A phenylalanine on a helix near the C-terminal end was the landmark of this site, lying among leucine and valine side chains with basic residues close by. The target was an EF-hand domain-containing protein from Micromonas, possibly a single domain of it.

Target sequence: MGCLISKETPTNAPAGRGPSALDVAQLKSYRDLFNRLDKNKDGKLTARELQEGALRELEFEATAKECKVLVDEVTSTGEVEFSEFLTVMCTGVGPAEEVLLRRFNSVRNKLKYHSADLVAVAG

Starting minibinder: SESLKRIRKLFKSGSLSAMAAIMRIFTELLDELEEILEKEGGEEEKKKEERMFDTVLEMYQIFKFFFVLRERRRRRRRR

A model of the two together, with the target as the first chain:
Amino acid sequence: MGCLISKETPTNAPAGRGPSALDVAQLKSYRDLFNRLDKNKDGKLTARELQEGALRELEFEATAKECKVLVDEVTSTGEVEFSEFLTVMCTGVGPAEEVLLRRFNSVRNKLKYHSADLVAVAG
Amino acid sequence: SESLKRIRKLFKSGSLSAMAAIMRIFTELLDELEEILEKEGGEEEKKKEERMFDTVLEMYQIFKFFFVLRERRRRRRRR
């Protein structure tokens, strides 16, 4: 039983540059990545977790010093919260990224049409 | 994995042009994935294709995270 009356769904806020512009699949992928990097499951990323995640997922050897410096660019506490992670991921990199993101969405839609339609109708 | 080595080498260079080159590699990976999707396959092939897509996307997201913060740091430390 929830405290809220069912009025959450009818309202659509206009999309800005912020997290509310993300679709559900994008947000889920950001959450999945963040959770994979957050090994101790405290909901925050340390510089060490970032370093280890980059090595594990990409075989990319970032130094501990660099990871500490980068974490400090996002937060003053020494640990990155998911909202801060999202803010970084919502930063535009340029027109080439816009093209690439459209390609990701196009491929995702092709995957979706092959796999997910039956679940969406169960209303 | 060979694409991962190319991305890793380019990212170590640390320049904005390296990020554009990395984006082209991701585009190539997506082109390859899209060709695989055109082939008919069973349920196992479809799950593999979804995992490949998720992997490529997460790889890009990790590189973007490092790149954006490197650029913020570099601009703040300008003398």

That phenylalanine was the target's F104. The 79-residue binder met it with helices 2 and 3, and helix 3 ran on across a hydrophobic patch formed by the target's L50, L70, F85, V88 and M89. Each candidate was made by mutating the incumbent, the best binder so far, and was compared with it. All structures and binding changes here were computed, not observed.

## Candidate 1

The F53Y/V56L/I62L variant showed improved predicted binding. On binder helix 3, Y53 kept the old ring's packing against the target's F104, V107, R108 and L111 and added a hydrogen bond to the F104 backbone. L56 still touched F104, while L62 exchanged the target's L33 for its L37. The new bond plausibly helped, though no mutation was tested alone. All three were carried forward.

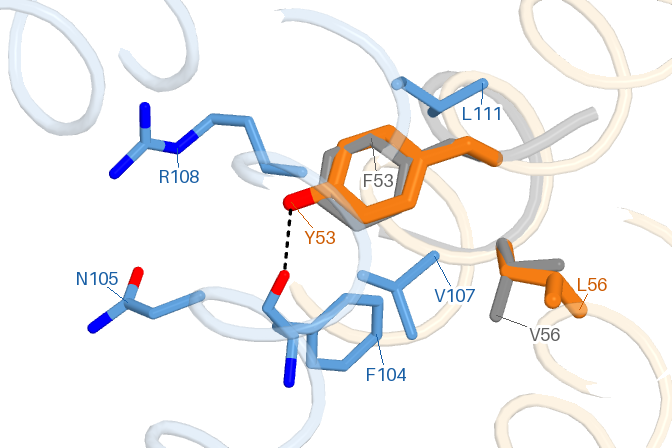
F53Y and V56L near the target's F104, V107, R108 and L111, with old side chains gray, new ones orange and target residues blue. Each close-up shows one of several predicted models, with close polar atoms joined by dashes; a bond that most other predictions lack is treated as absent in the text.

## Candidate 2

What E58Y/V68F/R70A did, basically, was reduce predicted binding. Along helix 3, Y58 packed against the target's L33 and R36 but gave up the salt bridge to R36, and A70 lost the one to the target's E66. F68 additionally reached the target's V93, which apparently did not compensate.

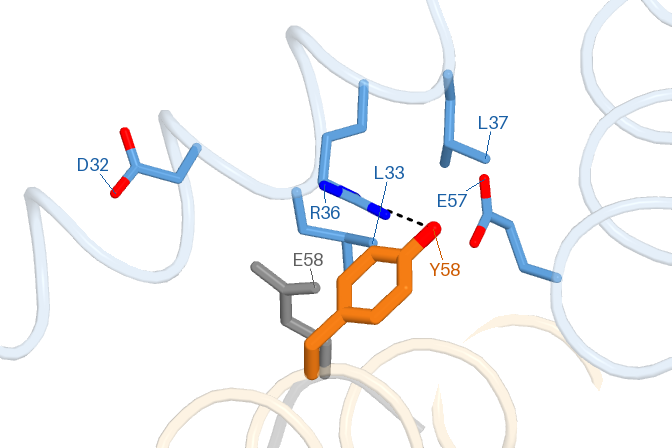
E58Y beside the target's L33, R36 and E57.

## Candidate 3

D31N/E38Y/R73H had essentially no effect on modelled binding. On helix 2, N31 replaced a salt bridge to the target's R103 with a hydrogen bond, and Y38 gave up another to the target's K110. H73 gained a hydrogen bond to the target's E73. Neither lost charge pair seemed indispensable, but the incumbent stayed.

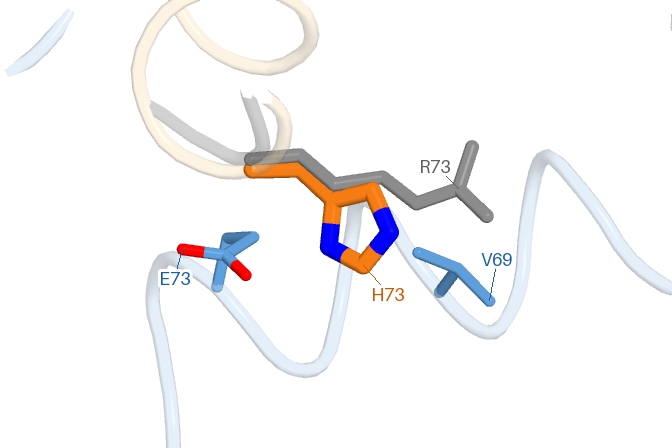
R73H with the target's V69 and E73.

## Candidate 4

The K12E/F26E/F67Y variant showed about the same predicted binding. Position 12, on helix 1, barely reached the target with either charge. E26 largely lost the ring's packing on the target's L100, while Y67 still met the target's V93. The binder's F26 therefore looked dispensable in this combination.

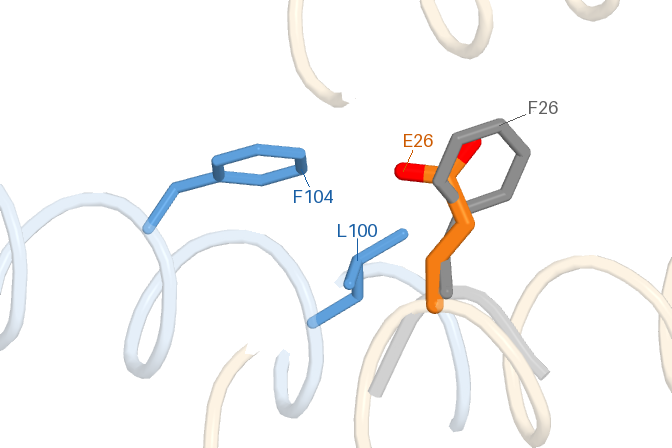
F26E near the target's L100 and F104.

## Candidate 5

---

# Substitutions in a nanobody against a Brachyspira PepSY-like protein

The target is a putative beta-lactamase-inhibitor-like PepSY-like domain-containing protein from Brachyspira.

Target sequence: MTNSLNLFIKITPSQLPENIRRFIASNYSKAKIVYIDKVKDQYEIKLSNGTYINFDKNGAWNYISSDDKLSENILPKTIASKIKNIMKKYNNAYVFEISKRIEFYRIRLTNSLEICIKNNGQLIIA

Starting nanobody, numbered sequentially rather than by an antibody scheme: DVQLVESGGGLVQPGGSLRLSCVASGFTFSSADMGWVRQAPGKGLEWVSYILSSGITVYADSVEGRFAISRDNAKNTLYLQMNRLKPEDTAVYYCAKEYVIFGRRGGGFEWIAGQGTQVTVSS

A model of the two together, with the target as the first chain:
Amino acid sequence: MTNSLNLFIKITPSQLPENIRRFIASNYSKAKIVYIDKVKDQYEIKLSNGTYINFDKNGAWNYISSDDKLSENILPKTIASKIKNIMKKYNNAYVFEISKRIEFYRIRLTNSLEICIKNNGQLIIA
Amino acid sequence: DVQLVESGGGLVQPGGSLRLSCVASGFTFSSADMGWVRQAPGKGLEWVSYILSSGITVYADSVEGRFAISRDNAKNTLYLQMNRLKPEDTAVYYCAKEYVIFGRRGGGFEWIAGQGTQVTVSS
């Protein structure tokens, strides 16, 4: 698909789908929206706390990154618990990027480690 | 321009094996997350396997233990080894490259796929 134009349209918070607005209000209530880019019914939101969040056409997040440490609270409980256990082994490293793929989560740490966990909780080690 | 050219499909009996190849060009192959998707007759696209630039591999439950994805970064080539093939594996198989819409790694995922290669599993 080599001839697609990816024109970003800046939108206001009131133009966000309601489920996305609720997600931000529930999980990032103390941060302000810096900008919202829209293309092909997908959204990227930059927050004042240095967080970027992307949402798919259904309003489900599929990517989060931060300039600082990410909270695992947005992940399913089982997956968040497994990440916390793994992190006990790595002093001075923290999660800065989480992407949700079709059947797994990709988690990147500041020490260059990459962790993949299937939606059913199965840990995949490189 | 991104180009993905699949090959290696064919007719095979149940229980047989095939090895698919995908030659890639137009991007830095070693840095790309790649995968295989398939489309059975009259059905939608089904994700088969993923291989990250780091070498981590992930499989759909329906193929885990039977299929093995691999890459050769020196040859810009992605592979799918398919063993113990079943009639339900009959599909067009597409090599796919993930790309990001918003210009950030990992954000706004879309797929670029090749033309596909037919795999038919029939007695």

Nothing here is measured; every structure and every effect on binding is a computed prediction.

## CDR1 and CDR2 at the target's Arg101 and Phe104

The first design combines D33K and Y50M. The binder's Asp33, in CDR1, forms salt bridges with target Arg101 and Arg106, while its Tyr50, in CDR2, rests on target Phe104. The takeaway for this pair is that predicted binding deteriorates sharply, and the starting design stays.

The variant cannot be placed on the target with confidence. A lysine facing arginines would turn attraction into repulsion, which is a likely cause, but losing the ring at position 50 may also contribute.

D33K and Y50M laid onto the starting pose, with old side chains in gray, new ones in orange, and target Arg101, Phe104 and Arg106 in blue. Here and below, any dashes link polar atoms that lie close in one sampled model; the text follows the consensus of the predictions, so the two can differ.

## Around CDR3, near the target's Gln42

---

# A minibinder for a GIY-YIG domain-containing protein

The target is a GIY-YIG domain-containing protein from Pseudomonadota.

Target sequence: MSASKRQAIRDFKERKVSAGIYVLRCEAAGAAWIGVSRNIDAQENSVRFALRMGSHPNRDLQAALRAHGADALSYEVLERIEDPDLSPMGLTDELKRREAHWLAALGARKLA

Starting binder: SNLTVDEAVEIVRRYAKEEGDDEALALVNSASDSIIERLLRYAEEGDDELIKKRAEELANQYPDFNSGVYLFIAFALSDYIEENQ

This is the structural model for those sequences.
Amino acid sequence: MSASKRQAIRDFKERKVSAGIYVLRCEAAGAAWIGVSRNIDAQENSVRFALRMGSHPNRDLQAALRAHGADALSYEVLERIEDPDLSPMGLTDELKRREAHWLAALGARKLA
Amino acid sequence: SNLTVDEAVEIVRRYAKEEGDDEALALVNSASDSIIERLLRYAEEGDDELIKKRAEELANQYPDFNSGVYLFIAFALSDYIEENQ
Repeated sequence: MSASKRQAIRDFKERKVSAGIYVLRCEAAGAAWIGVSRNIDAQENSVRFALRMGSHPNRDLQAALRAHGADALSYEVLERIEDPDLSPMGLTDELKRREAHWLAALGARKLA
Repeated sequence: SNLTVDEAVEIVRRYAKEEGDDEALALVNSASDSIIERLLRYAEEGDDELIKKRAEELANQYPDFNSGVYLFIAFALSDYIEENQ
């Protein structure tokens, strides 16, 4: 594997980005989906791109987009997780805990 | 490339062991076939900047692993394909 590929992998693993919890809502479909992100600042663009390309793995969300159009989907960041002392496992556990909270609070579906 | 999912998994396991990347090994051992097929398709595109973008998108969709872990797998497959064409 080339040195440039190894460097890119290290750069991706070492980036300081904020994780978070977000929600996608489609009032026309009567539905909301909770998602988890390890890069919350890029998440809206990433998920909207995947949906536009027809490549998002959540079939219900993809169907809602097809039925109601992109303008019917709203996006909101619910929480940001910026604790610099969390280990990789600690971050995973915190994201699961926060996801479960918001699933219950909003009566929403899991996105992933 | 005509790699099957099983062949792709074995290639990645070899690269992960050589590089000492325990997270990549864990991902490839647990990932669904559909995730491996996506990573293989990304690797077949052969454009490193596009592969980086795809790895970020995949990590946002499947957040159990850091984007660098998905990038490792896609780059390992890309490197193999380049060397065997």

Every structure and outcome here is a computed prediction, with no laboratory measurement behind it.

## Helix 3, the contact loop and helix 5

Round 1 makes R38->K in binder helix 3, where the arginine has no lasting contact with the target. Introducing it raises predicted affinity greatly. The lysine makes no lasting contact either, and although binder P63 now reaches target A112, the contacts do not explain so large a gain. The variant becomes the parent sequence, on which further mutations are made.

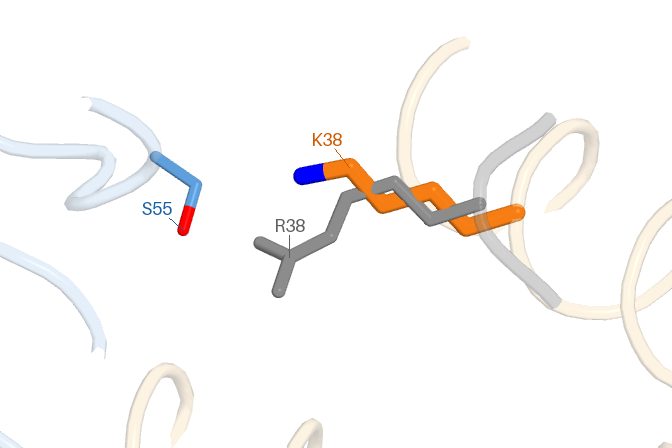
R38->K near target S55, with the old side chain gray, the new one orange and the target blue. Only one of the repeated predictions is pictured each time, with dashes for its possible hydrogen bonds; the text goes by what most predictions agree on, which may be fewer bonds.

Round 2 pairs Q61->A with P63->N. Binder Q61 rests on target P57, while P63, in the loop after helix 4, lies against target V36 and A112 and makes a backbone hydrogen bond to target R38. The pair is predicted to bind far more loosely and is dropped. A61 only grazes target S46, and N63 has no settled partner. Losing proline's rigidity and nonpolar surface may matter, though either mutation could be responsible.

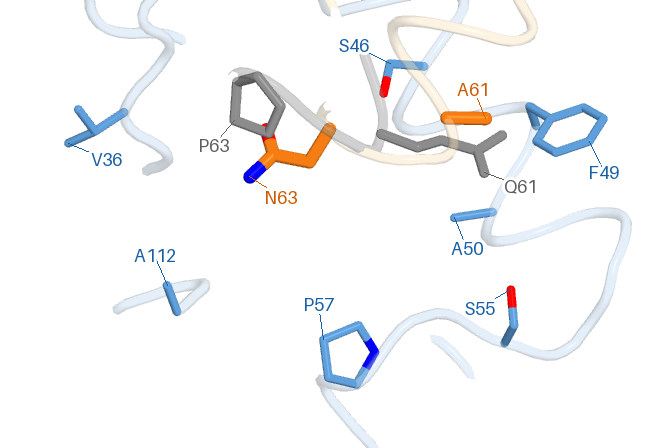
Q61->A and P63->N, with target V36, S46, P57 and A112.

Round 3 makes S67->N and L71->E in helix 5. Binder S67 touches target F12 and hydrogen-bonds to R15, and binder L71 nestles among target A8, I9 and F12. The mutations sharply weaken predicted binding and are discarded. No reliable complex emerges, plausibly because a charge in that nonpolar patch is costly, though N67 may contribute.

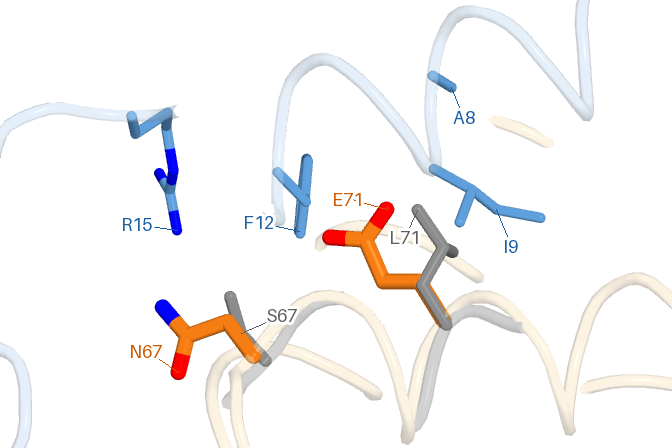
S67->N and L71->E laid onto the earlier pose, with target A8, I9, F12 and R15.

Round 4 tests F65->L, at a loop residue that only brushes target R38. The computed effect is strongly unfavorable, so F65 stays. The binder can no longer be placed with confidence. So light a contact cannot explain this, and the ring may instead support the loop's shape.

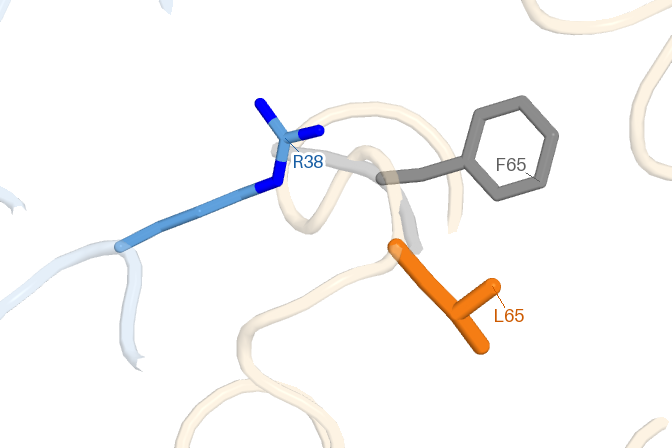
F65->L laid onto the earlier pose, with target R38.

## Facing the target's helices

---

• **Problem**
Please copy out each line of the material that holds the string "rests".

• **Answer box**
The first design combines D33K and Y50M. The binder's Asp33, in CDR1, forms salt bridges with target Arg101 and Arg106, while its Tyr50, in CDR2, rests on target Phe104. The takeaway for this pair is that predicted binding deteriorates sharply, and the starting design stays.
Round 2 pairs Q61->A with P63->N. Binder Q61 rests on target P57, while P63, in the loop after helix 4, lies against target V36 and A112 and makes a backbone hydrogen bond to target R38. The pair is predicted to bind far more loosely and is dropped. A61 only grazes target S46, and N63 has no settled partner. Losing proline's rigidity and nonpolar surface may matter, though either mutation could be responsible.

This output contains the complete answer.